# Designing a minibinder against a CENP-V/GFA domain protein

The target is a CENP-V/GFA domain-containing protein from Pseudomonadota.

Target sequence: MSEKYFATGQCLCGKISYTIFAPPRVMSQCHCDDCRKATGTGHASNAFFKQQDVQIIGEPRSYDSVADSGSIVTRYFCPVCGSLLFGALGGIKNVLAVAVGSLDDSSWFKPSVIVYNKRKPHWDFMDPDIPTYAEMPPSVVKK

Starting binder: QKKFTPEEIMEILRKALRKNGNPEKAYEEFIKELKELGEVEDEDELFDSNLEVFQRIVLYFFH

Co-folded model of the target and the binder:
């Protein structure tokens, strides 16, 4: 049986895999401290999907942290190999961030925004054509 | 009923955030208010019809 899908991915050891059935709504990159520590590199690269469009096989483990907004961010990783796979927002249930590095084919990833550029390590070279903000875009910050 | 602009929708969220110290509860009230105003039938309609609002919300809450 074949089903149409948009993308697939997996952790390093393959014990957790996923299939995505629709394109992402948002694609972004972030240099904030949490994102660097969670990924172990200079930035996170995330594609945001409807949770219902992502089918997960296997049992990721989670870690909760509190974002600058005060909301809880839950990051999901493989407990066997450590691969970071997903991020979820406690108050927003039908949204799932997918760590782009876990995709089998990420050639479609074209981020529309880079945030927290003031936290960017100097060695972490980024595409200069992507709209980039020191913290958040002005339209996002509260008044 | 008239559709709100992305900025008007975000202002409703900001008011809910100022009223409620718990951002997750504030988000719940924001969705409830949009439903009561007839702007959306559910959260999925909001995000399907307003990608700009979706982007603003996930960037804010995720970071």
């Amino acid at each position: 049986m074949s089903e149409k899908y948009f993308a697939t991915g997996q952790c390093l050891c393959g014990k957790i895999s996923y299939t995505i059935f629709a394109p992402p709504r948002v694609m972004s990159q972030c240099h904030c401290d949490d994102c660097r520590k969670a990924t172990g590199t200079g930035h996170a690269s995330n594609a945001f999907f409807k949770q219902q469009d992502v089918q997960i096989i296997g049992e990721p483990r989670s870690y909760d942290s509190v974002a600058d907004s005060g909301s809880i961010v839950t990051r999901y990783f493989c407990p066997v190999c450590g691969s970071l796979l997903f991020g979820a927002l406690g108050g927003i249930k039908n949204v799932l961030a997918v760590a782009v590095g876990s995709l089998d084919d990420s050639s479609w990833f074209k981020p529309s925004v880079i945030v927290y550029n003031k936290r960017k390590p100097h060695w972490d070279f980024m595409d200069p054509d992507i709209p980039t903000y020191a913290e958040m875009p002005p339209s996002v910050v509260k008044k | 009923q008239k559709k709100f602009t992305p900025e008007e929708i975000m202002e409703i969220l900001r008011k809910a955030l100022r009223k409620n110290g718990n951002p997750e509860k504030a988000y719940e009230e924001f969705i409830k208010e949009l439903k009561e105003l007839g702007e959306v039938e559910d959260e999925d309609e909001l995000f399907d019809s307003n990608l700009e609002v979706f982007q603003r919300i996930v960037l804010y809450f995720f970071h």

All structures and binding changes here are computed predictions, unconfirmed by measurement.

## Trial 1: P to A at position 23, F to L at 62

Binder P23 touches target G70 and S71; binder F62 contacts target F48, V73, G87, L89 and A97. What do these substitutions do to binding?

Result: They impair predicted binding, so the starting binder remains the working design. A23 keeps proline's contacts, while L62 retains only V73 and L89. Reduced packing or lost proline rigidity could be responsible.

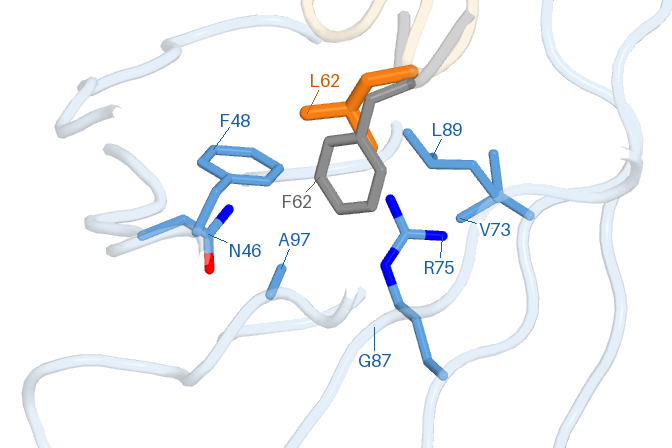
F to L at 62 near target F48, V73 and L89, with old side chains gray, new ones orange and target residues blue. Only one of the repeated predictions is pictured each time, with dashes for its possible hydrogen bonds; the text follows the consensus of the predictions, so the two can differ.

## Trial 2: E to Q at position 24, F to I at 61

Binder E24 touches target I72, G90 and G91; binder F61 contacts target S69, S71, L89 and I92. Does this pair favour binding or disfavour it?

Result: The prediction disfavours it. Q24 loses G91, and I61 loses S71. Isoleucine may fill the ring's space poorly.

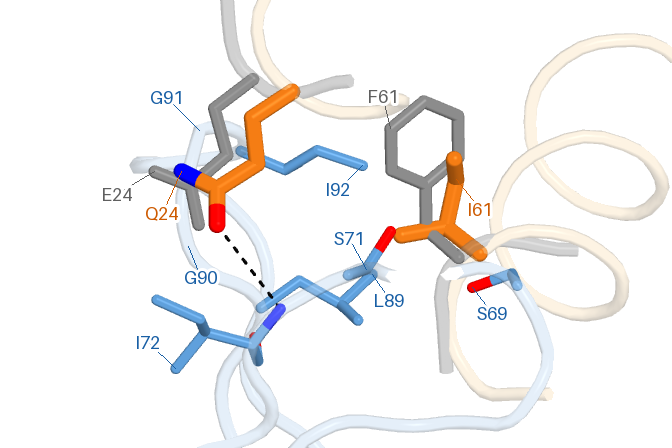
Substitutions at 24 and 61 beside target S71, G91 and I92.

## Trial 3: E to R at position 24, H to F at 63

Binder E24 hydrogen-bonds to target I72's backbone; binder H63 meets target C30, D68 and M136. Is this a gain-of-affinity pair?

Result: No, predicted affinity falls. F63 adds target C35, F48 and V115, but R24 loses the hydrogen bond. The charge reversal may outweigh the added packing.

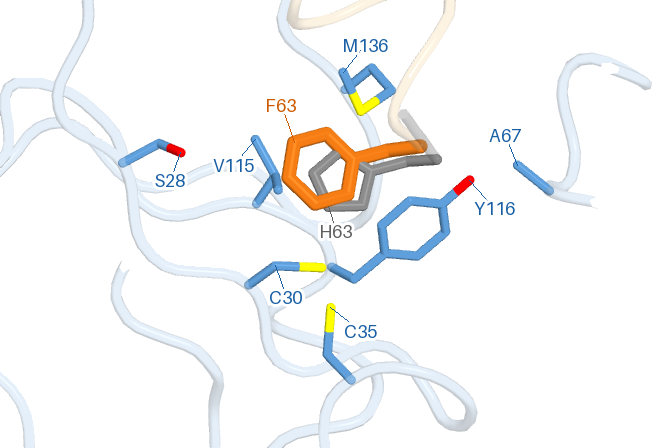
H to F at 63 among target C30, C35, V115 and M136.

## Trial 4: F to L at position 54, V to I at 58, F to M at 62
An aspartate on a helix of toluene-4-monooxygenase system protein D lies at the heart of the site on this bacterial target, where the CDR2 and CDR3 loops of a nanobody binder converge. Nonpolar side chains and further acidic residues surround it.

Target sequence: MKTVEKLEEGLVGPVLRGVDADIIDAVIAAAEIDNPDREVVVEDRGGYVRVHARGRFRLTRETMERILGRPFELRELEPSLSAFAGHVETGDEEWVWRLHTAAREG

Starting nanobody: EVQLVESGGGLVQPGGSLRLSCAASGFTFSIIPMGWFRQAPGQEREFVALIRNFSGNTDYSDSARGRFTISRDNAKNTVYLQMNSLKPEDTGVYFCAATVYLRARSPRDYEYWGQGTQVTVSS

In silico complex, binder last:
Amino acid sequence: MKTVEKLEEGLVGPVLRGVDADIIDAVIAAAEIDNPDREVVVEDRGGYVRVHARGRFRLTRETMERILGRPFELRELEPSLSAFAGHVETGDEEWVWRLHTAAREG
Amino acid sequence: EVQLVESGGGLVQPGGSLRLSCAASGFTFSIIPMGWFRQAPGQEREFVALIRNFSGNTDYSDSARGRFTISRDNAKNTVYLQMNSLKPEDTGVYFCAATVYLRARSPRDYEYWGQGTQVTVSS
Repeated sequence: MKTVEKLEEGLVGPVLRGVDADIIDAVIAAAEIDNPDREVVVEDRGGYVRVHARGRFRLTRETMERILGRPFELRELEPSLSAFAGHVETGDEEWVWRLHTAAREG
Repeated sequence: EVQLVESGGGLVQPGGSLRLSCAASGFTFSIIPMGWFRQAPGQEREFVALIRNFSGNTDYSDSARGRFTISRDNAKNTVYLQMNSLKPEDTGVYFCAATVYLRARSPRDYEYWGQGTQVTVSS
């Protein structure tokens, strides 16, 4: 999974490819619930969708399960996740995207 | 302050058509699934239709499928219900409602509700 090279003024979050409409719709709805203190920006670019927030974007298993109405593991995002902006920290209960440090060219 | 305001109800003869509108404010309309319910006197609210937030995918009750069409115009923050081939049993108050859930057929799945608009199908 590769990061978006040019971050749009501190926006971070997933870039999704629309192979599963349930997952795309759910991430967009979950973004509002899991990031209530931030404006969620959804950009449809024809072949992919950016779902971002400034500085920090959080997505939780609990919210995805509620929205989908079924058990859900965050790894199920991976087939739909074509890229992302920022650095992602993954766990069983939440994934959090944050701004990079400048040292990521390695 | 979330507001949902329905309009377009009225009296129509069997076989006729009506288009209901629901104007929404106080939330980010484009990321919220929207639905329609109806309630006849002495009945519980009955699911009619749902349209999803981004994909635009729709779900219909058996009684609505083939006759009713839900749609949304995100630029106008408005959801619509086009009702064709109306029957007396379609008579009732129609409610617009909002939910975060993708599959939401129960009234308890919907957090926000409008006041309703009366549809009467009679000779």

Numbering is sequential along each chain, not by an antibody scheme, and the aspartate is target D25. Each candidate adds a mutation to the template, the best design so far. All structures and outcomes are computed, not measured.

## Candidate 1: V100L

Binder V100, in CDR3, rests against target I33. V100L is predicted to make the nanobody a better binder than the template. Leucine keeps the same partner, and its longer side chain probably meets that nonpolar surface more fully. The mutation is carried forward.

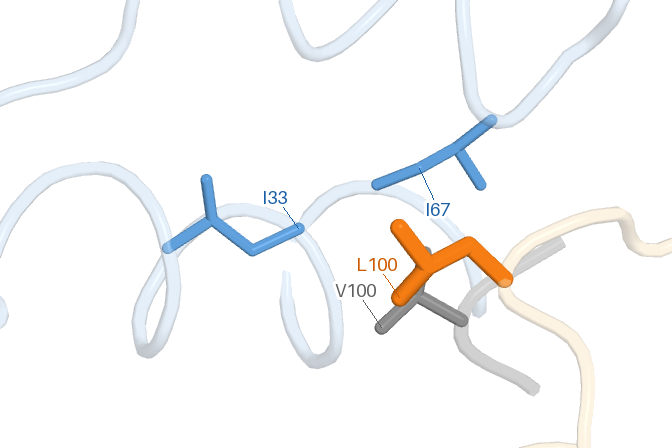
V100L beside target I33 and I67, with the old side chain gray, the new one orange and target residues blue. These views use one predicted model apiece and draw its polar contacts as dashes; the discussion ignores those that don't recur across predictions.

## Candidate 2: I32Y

---+---

WHAT THE TASK REQUIRES →
Find the line with "## Trial 2: E" in the data above, and from there retype each line exactly through the line with "An aspartate on", skipping the pictures along the way.

ANSWER TO THE PROBLEM →
## Trial 2: E to Q at position 24, F to I at 61

Binder E24 touches target I72, G90 and G91; binder F61 contacts target S69, S71, L89 and I92. Does this pair favour binding or disfavour it?

Result: The prediction disfavours it. Q24 loses G91, and I61 loses S71. Isoleucine may fill the ring's space poorly.

Substitutions at 24 and 61 beside target S71, G91 and I92.

## Trial 3: E to R at position 24, H to F at 63

Binder E24 hydrogen-bonds to target I72's backbone; binder H63 meets target C30, D68 and M136. Is this a gain-of-affinity pair?

Result: No, predicted affinity falls. F63 adds target C35, F48 and V115, but R24 loses the hydrogen bond. The charge reversal may outweigh the added packing.

H to F at 63 among target C30, C35, V115 and M136.

## Trial 4: F to L at position 54, V to I at 58, F to M at 62
An aspartate on a helix of toluene-4-monooxygenase system protein D lies at the heart of the site on this bacterial target, where the CDR2 and CDR3 loops of a nanobody binder converge. Nonpolar side chains and further acidic residues surround it.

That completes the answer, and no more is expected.